* What you are asked to do
From top to bottom, write out the listing exactly and skip every picture.
"""
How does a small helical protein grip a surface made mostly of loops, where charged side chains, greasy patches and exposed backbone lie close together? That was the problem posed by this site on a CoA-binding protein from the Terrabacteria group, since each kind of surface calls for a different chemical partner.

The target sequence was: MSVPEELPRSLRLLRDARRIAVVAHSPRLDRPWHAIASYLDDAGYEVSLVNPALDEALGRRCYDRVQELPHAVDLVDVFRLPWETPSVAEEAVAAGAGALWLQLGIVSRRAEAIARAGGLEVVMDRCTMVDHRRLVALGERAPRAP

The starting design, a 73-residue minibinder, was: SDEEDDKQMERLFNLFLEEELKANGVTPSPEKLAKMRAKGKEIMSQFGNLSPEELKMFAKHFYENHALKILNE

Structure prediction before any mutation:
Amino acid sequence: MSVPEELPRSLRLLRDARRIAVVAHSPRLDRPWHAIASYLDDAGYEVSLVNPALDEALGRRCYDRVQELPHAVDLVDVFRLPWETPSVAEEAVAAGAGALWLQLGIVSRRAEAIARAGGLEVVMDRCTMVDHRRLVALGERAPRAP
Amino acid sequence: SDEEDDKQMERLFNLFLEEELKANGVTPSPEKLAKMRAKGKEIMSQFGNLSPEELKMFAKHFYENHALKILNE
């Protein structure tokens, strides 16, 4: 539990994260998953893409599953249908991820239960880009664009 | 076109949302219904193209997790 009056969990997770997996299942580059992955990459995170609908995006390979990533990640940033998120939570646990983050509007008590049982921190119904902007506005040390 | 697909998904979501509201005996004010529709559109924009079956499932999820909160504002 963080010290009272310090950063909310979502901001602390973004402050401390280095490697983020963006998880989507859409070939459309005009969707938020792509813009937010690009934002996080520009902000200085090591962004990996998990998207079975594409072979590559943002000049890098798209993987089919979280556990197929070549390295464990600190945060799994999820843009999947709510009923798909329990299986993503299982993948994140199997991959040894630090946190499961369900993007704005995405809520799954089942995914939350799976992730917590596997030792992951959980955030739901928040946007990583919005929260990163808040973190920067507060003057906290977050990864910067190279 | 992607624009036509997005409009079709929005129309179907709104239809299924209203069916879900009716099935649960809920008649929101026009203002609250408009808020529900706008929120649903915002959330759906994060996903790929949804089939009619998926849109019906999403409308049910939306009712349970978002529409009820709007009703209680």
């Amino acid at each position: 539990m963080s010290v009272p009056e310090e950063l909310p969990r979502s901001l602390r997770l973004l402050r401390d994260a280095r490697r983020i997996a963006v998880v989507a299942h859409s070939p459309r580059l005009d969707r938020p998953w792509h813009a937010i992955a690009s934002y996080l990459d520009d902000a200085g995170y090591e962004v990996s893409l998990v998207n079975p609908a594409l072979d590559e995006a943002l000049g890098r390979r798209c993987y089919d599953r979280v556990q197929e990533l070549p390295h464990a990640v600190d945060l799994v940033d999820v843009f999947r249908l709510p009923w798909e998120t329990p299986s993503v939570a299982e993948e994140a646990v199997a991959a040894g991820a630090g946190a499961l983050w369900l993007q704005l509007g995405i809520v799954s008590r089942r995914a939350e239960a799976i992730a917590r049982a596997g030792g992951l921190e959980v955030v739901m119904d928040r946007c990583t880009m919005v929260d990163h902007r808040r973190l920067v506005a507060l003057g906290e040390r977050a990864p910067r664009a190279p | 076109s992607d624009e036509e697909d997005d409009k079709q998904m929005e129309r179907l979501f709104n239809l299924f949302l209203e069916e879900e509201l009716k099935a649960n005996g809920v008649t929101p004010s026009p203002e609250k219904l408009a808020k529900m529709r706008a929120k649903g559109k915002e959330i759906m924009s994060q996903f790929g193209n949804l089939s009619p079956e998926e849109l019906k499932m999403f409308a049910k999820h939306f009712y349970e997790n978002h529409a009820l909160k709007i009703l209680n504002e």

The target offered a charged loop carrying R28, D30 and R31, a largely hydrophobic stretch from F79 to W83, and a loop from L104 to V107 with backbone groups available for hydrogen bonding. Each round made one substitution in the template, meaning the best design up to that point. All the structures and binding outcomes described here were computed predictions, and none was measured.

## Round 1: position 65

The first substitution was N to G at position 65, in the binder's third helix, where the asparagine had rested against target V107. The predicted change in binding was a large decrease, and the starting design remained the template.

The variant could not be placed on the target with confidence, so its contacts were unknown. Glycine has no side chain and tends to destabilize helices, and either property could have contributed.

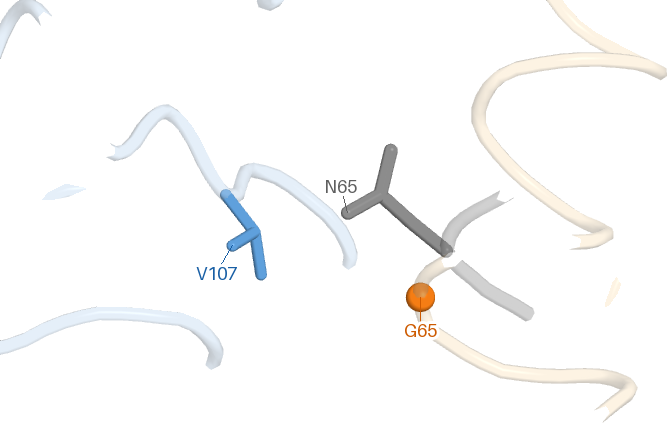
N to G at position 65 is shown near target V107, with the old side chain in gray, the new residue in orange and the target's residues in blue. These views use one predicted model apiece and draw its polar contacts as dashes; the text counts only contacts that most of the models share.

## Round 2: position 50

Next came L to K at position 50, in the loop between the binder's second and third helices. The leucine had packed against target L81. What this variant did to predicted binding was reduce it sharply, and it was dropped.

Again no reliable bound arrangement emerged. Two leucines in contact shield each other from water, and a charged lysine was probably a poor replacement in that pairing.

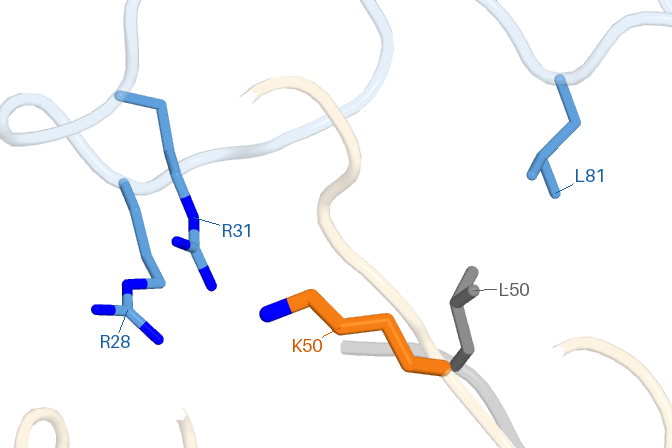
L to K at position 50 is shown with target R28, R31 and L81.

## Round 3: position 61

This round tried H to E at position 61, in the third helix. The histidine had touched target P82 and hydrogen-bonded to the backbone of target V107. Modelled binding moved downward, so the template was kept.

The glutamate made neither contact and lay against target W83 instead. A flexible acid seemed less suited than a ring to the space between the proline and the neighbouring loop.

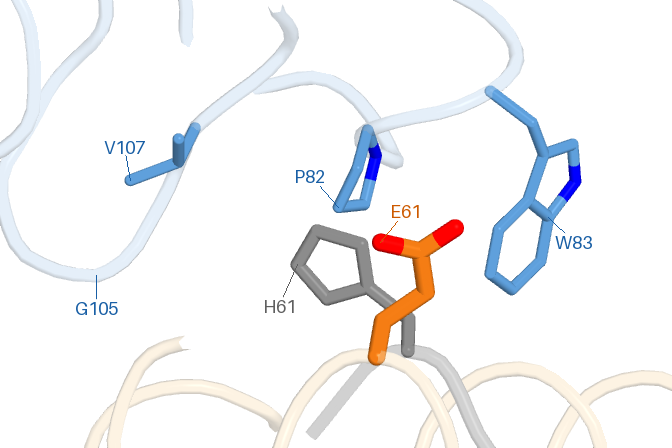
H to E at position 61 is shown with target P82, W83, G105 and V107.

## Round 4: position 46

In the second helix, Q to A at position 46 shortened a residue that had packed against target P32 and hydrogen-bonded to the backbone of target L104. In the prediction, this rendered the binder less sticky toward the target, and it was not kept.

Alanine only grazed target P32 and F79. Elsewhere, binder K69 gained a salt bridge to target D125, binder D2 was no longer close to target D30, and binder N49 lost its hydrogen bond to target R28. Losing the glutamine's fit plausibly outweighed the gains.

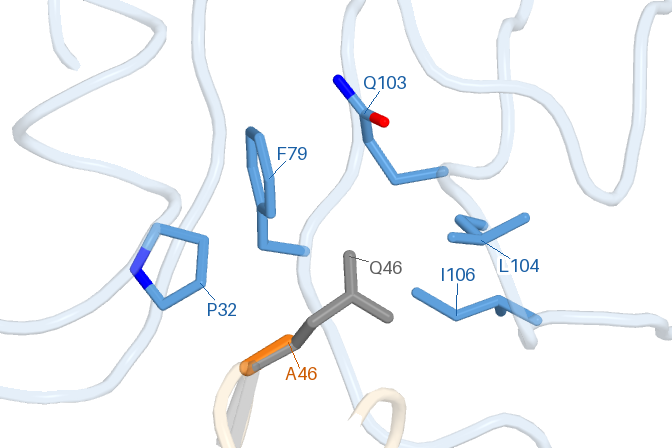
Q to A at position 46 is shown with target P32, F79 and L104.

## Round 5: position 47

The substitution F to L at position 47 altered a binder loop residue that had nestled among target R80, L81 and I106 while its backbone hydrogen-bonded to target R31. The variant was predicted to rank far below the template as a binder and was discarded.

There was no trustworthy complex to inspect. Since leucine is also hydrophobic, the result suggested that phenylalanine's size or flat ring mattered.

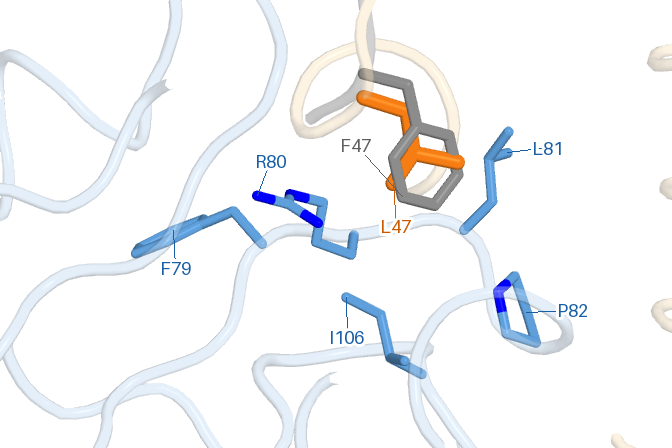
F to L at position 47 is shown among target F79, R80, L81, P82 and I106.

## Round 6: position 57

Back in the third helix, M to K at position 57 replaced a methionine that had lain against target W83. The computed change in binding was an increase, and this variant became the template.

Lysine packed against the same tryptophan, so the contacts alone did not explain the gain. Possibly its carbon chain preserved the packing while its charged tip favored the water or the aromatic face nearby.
"""
* Finished task
How does a small helical protein grip a surface made mostly of loops, where charged side chains, greasy patches and exposed backbone lie close together? That was the problem posed by this site on a CoA-binding protein from the Terrabacteria group, since each kind of surface calls for a different chemical partner.

The target sequence was: MSVPEELPRSLRLLRDARRIAVVAHSPRLDRPWHAIASYLDDAGYEVSLVNPALDEALGRRCYDRVQELPHAVDLVDVFRLPWETPSVAEEAVAAGAGALWLQLGIVSRRAEAIARAGGLEVVMDRCTMVDHRRLVALGERAPRAP

The starting design, a 73-residue minibinder, was: SDEEDDKQMERLFNLFLEEELKANGVTPSPEKLAKMRAKGKEIMSQFGNLSPEELKMFAKHFYENHALKILNE

Structure prediction before any mutation:
Amino acid sequence: MSVPEELPRSLRLLRDARRIAVVAHSPRLDRPWHAIASYLDDAGYEVSLVNPALDEALGRRCYDRVQELPHAVDLVDVFRLPWETPSVAEEAVAAGAGALWLQLGIVSRRAEAIARAGGLEVVMDRCTMVDHRRLVALGERAPRAP
Amino acid sequence: SDEEDDKQMERLFNLFLEEELKANGVTPSPEKLAKMRAKGKEIMSQFGNLSPEELKMFAKHFYENHALKILNE
């Protein structure tokens, strides 16, 4: 539990994260998953893409599953249908991820239960880009664009 | 076109949302219904193209997790 009056969990997770997996299942580059992955990459995170609908995006390979990533990640940033998120939570646990983050509007008590049982921190119904902007506005040390 | 697909998904979501509201005996004010529709559109924009079956499932999820909160504002 963080010290009272310090950063909310979502901001602390973004402050401390280095490697983020963006998880989507859409070939459309005009969707938020792509813009937010690009934002996080520009902000200085090591962004990996998990998207079975594409072979590559943002000049890098798209993987089919979280556990197929070549390295464990600190945060799994999820843009999947709510009923798909329990299986993503299982993948994140199997991959040894630090946190499961369900993007704005995405809520799954089942995914939350799976992730917590596997030792992951959980955030739901928040946007990583919005929260990163808040973190920067507060003057906290977050990864910067190279 | 992607624009036509997005409009079709929005129309179907709104239809299924209203069916879900009716099935649960809920008649929101026009203002609250408009808020529900706008929120649903915002959330759906994060996903790929949804089939009619998926849109019906999403409308049910939306009712349970978002529409009820709007009703209680």
């Amino acid at each position: 539990m963080s010290v009272p009056e310090e950063l909310p969990r979502s901001l602390r997770l973004l402050r401390d994260a280095r490697r983020i997996a963006v998880v989507a299942h859409s070939p459309r580059l005009d969707r938020p998953w792509h813009a937010i992955a690009s934002y996080l990459d520009d902000a200085g995170y090591e962004v990996s893409l998990v998207n079975p609908a594409l072979d590559e995006a943002l000049g890098r390979r798209c993987y089919d599953r979280v556990q197929e990533l070549p390295h464990a990640v600190d945060l799994v940033d999820v843009f999947r249908l709510p009923w798909e998120t329990p299986s993503v939570a299982e993948e994140a646990v199997a991959a040894g991820a630090g946190a499961l983050w369900l993007q704005l509007g995405i809520v799954s008590r089942r995914a939350e239960a799976i992730a917590r049982a596997g030792g992951l921190e959980v955030v739901m119904d928040r946007c990583t880009m919005v929260d990163h902007r808040r973190l920067v506005a507060l003057g906290e040390r977050a990864p910067r664009a190279p | 076109s992607d624009e036509e697909d997005d409009k079709q998904m929005e129309r179907l979501f709104n239809l299924f949302l209203e069916e879900e509201l009716k099935a649960n005996g809920v008649t929101p004010s026009p203002e609250k219904l408009a808020k529900m529709r706008a929120k649903g559109k915002e959330i759906m924009s994060q996903f790929g193209n949804l089939s009619p079956e998926e849109l019906k499932m999403f409308a049910k999820h939306f009712y349970e997790n978002h529409a009820l909160k709007i009703l209680n504002e």

The target offered a charged loop carrying R28, D30 and R31, a largely hydrophobic stretch from F79 to W83, and a loop from L104 to V107 with backbone groups available for hydrogen bonding. Each round made one substitution in the template, meaning the best design up to that point. All the structures and binding outcomes described here were computed predictions, and none was measured.

## Round 1: position 65

The first substitution was N to G at position 65, in the binder's third helix, where the asparagine had rested against target V107. The predicted change in binding was a large decrease, and the starting design remained the template.

The variant could not be placed on the target with confidence, so its contacts were unknown. Glycine has no side chain and tends to destabilize helices, and either property could have contributed.

N to G at position 65 is shown near target V107, with the old side chain in gray, the new residue in orange and the target's residues in blue. These views use one predicted model apiece and draw its polar contacts as dashes; the text counts only contacts that most of the models share.

## Round 2: position 50

Next came L to K at position 50, in the loop between the binder's second and third helices. The leucine had packed against target L81. What this variant did to predicted binding was reduce it sharply, and it was dropped.

Again no reliable bound arrangement emerged. Two leucines in contact shield each other from water, and a charged lysine was probably a poor replacement in that pairing.

L to K at position 50 is shown with target R28, R31 and L81.

## Round 3: position 61

This round tried H to E at position 61, in the third helix. The histidine had touched target P82 and hydrogen-bonded to the backbone of target V107. Modelled binding moved downward, so the template was kept.

The glutamate made neither contact and lay against target W83 instead. A flexible acid seemed less suited than a ring to the space between the proline and the neighbouring loop.

H to E at position 61 is shown with target P82, W83, G105 and V107.

## Round 4: position 46

In the second helix, Q to A at position 46 shortened a residue that had packed against target P32 and hydrogen-bonded to the backbone of target L104. In the prediction, this rendered the binder less sticky toward the target, and it was not kept.

Alanine only grazed target P32 and F79. Elsewhere, binder K69 gained a salt bridge to target D125, binder D2 was no longer close to target D30, and binder N49 lost its hydrogen bond to target R28. Losing the glutamine's fit plausibly outweighed the gains.

Q to A at position 46 is shown with target P32, F79 and L104.

## Round 5: position 47

The substitution F to L at position 47 altered a binder loop residue that had nestled among target R80, L81 and I106 while its backbone hydrogen-bonded to target R31. The variant was predicted to rank far below the template as a binder and was discarded.

There was no trustworthy complex to inspect. Since leucine is also hydrophobic, the result suggested that phenylalanine's size or flat ring mattered.

F to L at position 47 is shown among target F79, R80, L81, P82 and I106.

## Round 6: position 57

Back in the third helix, M to K at position 57 replaced a methionine that had lain against target W83. The computed change in binding was an increase, and this variant became the template.

Lysine packed against the same tryptophan, so the contacts alone did not explain the gain. Possibly its carbon chain preserved the packing while its charged tip favored the water or the aromatic face nearby.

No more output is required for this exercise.